Plummer mechanism (5) comprises rotating shaft (11), plummer (12), chassis (14), universal wheel (16), universal coupling, motor, plummer (12) is cone, there are a plurality of steps on the surface of cone, plummer (12) is fixedlyed connected with the upper end of rotating shaft (11) by steady brace, and the bottom of plummer (12) is fixedly connected with 2～10 universal wheels (16); The middle part on chassis (14) is provided with the rotating shaft through hole, and chassis (14) are provided with annular slideway (15), is provided with 2～30 protruding banks (13) in the slideway (15); The rotating shaft through hole on the chassis (14) is passed in the bottom of rotating shaft (11), and the universal wheel (16) that is fixed on the plummer (12) is positioned at slideway (15); The lower end of rotating shaft (11) is linked to each other with the output shaft of motor by universal coupling;

The middle part of powder collection device (6) is provided with chassis through hole (19), and the outside of chassis through hole is provided with annular powder collection groove (18), and the outside of powder collection groove (18) is provided with annular cooling trough (17); The chassis (14) of plummer mechanism (5) is positioned at chassis through hole (19), and the powder collection groove fills ethanol liquid in (18), and cooling trough fills water coolant in (17).
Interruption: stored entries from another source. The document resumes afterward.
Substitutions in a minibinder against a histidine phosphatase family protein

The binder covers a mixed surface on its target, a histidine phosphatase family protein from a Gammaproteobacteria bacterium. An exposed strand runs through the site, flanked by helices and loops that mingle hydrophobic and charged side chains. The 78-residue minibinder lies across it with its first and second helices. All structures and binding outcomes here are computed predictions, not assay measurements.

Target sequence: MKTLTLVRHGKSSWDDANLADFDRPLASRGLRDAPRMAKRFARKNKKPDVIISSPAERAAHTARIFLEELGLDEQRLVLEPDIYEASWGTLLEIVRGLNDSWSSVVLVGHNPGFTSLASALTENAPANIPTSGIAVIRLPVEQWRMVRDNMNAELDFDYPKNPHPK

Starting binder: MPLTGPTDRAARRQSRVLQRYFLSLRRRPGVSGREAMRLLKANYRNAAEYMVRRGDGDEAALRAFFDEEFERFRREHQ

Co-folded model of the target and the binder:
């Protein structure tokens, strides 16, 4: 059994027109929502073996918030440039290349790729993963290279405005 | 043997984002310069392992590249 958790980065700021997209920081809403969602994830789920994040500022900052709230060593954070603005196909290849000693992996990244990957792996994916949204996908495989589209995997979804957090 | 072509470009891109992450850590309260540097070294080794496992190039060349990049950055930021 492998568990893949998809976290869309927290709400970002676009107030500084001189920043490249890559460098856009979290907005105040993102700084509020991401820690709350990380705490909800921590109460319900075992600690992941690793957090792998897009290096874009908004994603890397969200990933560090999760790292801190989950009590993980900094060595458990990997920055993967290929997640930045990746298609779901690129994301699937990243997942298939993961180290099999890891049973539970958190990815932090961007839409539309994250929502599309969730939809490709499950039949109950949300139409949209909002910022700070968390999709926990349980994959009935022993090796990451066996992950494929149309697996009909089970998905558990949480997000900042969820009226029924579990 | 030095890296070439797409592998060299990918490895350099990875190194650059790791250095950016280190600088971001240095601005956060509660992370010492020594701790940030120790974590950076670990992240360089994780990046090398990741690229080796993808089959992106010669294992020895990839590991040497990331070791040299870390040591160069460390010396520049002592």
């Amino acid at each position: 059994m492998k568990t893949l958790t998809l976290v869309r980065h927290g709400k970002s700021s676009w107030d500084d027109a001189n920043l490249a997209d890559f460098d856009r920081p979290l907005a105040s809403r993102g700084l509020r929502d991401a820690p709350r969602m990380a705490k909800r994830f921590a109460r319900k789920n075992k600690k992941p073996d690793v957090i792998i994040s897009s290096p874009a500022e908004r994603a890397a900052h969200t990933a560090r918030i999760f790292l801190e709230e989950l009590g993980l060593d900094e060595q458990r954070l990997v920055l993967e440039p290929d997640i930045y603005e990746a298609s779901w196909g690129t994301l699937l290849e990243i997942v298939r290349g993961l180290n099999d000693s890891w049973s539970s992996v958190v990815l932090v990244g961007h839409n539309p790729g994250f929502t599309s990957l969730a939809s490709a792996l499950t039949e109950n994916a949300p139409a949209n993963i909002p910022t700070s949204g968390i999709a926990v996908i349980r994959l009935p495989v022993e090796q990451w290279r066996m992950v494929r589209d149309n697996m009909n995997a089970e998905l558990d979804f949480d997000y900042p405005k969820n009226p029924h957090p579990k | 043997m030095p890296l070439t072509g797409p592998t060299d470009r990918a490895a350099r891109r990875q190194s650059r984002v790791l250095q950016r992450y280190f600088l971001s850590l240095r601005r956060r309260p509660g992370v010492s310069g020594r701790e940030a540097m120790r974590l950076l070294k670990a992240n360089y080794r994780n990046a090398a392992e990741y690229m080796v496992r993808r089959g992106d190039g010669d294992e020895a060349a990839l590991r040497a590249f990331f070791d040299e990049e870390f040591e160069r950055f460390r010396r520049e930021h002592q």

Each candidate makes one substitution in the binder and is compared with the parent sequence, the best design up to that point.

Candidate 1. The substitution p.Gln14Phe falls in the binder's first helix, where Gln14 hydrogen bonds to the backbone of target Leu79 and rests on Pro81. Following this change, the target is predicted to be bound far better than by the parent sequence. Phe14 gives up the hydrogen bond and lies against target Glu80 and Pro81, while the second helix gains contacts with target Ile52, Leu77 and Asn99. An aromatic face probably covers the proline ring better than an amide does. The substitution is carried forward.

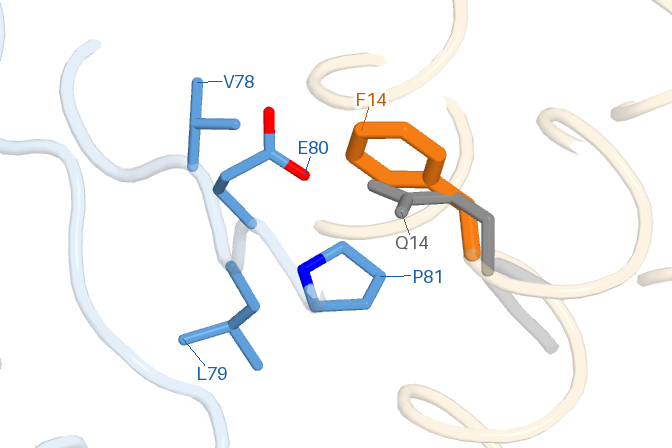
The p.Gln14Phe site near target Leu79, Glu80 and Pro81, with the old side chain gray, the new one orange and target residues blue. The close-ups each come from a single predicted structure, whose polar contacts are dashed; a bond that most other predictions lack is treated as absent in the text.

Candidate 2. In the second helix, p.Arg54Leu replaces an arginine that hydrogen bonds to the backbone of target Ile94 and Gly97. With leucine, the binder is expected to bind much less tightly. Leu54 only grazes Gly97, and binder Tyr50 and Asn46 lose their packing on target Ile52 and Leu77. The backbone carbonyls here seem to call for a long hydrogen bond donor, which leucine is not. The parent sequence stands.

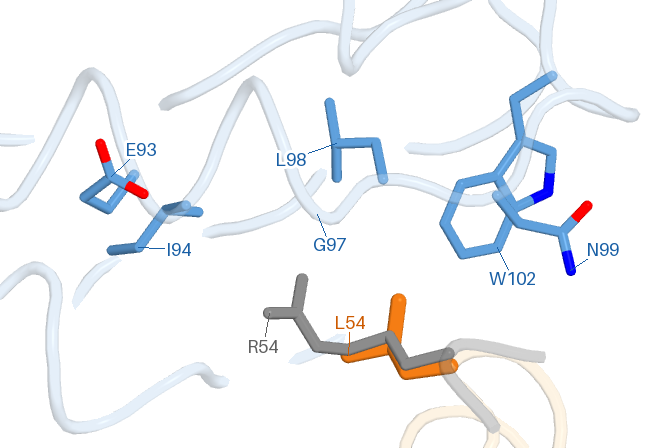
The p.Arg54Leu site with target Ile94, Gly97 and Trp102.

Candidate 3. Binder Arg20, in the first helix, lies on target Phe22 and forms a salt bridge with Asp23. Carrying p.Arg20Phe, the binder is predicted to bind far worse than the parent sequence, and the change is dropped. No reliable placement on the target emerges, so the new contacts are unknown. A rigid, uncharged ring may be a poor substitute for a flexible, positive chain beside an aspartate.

3. the preparation method of a kind of aluminum-cladding boron composite powder according to claim 2, it is characterized in that: described feeding mechanism (4) comprises hoisting appliance (7), control stream pull bar (8), feeding funnel (9), support, the lower end of feeding funnel (9) has discharge port (10), the bottom of control stream pull bar (8) is a cone, the lower end part of control stream pull bar (8) is located in discharge port (10), control stream pull bar (8) links to each other with hoisting appliance (7), feeding funnel (9) is fixedlyed connected with vacuum furnace body by support, and the discharge port (10) of feeding funnel (9) is positioned at the top of the plummer (12) of plummer mechanism (5).